■ Your assignment: Find and copy the lines in the records beneath this task that contain the word "glycine".

Records from a dataset
>>>>>
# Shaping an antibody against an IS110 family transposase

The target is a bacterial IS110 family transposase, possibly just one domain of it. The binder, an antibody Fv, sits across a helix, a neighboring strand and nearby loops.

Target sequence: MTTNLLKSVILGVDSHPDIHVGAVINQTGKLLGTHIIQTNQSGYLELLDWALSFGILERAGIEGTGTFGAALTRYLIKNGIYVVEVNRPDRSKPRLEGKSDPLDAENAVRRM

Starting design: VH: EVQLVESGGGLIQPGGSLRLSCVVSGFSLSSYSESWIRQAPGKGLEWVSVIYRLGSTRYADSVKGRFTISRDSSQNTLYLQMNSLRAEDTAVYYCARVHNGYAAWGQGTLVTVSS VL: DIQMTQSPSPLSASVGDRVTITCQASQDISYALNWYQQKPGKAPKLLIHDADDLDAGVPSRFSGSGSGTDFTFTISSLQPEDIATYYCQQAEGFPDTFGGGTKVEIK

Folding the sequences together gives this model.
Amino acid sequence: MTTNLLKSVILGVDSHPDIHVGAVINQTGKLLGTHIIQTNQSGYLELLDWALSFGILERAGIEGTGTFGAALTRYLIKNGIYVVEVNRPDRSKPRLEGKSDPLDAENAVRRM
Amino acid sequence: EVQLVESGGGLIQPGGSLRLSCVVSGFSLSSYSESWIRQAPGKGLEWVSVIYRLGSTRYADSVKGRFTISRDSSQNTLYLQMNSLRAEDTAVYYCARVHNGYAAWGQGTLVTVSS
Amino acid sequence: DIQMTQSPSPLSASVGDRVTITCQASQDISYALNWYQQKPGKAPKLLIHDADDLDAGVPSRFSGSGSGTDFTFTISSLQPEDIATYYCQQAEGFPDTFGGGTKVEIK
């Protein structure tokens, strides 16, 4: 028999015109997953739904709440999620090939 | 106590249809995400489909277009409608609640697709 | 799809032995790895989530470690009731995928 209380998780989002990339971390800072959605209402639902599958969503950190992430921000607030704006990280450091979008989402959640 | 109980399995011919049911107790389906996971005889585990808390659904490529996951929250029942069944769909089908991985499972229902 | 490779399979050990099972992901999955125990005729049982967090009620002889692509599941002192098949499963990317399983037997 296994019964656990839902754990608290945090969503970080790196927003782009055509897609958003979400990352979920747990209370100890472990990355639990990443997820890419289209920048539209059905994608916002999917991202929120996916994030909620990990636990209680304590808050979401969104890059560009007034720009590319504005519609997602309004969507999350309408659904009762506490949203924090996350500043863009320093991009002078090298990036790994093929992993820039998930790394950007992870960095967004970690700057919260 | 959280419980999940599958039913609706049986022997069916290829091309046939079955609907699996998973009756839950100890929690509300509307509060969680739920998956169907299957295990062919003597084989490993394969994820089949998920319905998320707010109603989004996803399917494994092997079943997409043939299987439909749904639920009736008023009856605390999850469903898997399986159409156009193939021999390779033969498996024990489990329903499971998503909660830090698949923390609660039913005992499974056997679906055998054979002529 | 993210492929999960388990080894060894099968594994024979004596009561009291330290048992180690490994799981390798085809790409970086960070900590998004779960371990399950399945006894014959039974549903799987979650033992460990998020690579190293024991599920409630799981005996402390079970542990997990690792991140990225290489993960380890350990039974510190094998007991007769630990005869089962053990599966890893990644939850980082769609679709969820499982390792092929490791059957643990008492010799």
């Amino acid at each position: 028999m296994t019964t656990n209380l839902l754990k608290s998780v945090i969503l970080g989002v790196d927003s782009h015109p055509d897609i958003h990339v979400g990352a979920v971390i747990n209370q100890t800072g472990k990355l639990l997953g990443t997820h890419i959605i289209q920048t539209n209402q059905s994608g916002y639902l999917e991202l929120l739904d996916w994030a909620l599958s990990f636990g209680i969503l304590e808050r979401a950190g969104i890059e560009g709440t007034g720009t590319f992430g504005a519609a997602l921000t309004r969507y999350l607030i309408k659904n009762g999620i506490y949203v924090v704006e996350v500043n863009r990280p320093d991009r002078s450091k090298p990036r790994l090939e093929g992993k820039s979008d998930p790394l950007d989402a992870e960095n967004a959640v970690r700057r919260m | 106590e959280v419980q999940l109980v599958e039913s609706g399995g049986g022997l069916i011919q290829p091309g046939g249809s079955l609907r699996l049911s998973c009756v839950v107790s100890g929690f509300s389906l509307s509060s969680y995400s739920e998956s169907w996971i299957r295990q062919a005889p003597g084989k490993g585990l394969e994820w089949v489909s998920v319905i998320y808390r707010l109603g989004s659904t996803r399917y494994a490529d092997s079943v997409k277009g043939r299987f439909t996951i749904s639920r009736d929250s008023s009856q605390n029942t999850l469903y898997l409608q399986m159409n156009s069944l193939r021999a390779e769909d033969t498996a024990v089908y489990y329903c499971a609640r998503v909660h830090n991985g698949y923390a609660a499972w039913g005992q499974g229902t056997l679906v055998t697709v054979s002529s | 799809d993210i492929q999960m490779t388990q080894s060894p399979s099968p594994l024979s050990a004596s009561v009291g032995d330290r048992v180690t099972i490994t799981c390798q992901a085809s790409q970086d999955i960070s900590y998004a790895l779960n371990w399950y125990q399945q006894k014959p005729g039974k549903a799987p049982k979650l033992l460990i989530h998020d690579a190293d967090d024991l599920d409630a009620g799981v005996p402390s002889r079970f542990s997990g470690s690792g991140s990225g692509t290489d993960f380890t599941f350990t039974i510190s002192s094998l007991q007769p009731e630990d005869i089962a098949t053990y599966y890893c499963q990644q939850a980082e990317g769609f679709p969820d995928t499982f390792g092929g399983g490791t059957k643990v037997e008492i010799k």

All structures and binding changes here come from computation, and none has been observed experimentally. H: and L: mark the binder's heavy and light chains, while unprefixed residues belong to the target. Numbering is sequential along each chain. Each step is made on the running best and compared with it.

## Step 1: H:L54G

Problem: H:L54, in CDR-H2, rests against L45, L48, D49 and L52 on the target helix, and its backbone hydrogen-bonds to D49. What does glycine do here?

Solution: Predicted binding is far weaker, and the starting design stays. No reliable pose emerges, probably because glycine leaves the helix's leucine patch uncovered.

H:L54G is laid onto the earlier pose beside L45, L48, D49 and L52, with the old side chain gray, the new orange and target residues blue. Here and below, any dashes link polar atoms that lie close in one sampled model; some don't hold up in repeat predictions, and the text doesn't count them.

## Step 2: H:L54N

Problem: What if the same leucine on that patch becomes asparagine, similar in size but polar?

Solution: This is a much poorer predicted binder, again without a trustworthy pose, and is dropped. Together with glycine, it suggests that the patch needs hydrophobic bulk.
<<<<<
■ Solution for this task:
Problem: H:L54, in CDR-H2, rests against L45, L48, D49 and L52 on the target helix, and its backbone hydrogen-bonds to D49. What does glycine do here?
Solution: Predicted binding is far weaker, and the starting design stays. No reliable pose emerges, probably because glycine leaves the helix's leucine patch uncovered.
Solution: This is a much poorer predicted binder, again without a trustworthy pose, and is dropped. Together with glycine, it suggests that the patch needs hydrophobic bulk.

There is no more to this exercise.